Katherine could only murmur, ‘Manya, Aunt Manya …’
The old woman had talked, then, brokenly, often difficult to hear, about Thomas Forrester, about her life in the theatre. ‘Jealousy—it is the ugliest of all human emotions. God has kept me from it. And Tom. And then, I have been practical. I never had on the stage with me any young woman who could replace me, overshadow me. I have seen what that can do to a star. Once a young actress tried to … and I fired her. To try to get to the top by leaving bloody bodies under your feet is not … and I never …’
‘Of course you never,’ Katherine reassured.
‘You will be hated—’ Manya’s thin fingers clutched at her. ‘You will be hated for what you are and who you are and I cannot protect you.’
‘But you have, over and over again.’ Katherine stroked the thin hand.
‘You are not jealous, thank God you are not, but you will suffer from the jealousy of other …’
Katherine began to smooth the thin, white hair, softly stroking it back from the old woman’s feverish brow.
‘I do not want you to suffer from the green bile of jealousy …’ Manya’s voice was so low that Katherine had to bend over to hear. ‘I would protect you. But we cannot protect those we love. All I can do is warn you. You have been hurt from sick jealousy; and you will be hurt again, and the worst will be when you are old …’
Katherine turned from her stepmother to the present, t
o the tub which was relaxing her tired muscles. She drew some more hot water, and leaned back again. Manya had frequently talked of her paranormal gifts (another reminder of Yolande?), but there had been no evidence of them until that night of her death. As for jealousy—yes, there had been plenty. And it had been bad.

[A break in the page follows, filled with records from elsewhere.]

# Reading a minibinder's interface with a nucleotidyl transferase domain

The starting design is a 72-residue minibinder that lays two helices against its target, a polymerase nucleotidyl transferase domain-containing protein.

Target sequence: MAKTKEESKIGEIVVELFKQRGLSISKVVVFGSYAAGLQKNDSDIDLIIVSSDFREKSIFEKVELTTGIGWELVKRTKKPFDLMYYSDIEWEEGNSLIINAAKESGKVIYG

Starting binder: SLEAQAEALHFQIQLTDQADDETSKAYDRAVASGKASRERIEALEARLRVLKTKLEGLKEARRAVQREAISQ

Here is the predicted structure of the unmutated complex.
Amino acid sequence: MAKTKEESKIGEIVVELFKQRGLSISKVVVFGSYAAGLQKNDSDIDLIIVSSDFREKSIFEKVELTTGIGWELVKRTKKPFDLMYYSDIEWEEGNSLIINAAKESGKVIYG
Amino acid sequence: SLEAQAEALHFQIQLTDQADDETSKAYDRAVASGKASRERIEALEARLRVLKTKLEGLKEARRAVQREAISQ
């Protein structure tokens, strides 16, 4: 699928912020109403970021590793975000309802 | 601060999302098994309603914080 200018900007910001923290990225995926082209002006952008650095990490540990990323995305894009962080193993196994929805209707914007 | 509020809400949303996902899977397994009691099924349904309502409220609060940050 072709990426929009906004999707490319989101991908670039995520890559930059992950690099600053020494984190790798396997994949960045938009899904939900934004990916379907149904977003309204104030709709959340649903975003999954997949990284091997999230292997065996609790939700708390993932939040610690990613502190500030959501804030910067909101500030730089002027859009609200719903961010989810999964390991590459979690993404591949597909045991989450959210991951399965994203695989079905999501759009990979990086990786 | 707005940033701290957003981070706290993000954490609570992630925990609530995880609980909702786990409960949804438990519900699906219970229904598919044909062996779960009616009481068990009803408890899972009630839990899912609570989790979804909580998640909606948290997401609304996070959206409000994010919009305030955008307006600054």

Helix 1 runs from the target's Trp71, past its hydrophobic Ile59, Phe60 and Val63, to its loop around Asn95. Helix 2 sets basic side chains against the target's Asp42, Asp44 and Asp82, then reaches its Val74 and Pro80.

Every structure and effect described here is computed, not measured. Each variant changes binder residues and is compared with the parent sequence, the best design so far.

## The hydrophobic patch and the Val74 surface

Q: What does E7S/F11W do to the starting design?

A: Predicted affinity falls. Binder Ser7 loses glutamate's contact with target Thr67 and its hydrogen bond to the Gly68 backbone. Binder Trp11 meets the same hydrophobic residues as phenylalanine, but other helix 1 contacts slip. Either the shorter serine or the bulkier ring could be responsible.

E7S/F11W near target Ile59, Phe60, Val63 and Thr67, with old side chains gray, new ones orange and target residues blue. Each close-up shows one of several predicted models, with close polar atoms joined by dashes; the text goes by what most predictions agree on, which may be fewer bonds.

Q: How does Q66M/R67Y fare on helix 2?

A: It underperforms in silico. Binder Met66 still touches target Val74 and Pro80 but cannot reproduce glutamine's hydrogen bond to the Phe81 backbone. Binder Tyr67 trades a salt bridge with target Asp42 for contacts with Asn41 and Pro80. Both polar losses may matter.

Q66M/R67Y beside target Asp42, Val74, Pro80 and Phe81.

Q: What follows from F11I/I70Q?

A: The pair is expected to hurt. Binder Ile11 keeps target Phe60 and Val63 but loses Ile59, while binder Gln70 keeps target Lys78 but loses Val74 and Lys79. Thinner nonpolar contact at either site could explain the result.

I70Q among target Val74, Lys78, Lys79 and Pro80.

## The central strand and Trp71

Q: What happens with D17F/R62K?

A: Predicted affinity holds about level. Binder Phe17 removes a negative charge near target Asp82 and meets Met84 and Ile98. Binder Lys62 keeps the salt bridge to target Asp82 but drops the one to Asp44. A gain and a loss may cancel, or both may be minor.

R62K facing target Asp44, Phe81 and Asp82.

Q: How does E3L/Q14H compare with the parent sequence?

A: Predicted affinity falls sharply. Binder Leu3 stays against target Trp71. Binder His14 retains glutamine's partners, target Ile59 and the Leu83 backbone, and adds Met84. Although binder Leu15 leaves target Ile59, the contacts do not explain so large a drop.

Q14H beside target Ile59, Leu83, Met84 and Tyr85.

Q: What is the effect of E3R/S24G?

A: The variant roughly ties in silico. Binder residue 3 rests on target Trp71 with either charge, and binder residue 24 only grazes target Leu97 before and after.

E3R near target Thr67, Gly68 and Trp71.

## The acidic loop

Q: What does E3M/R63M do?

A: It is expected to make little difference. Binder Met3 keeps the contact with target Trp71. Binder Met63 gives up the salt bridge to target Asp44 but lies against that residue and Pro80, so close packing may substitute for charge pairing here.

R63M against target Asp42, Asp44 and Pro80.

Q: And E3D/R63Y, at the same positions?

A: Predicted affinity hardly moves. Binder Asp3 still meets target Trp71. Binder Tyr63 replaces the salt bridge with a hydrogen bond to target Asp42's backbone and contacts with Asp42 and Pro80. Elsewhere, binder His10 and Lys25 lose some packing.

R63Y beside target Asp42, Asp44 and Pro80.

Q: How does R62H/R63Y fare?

And Manya had still been alive for the worst of it; what more could come, now?
There was the rainy night when a younger artist had followed her out the stage door after a performance and pushed her, so that she fell (accidentally) on the slippery iron steps, hit her head on the cement, and lost consciousness. When she awoke, two days later, in the high white bed of a hospital in a strange city, Justin was sitting by her, had been sitting by her until she came out of the shock of severe concussion, his face haggard, his unshaven jowls bristly. How tender he had been, how gentle—until she was out of danger, at which point he became furious with her for having been hurt, for having put him through so much anxiety.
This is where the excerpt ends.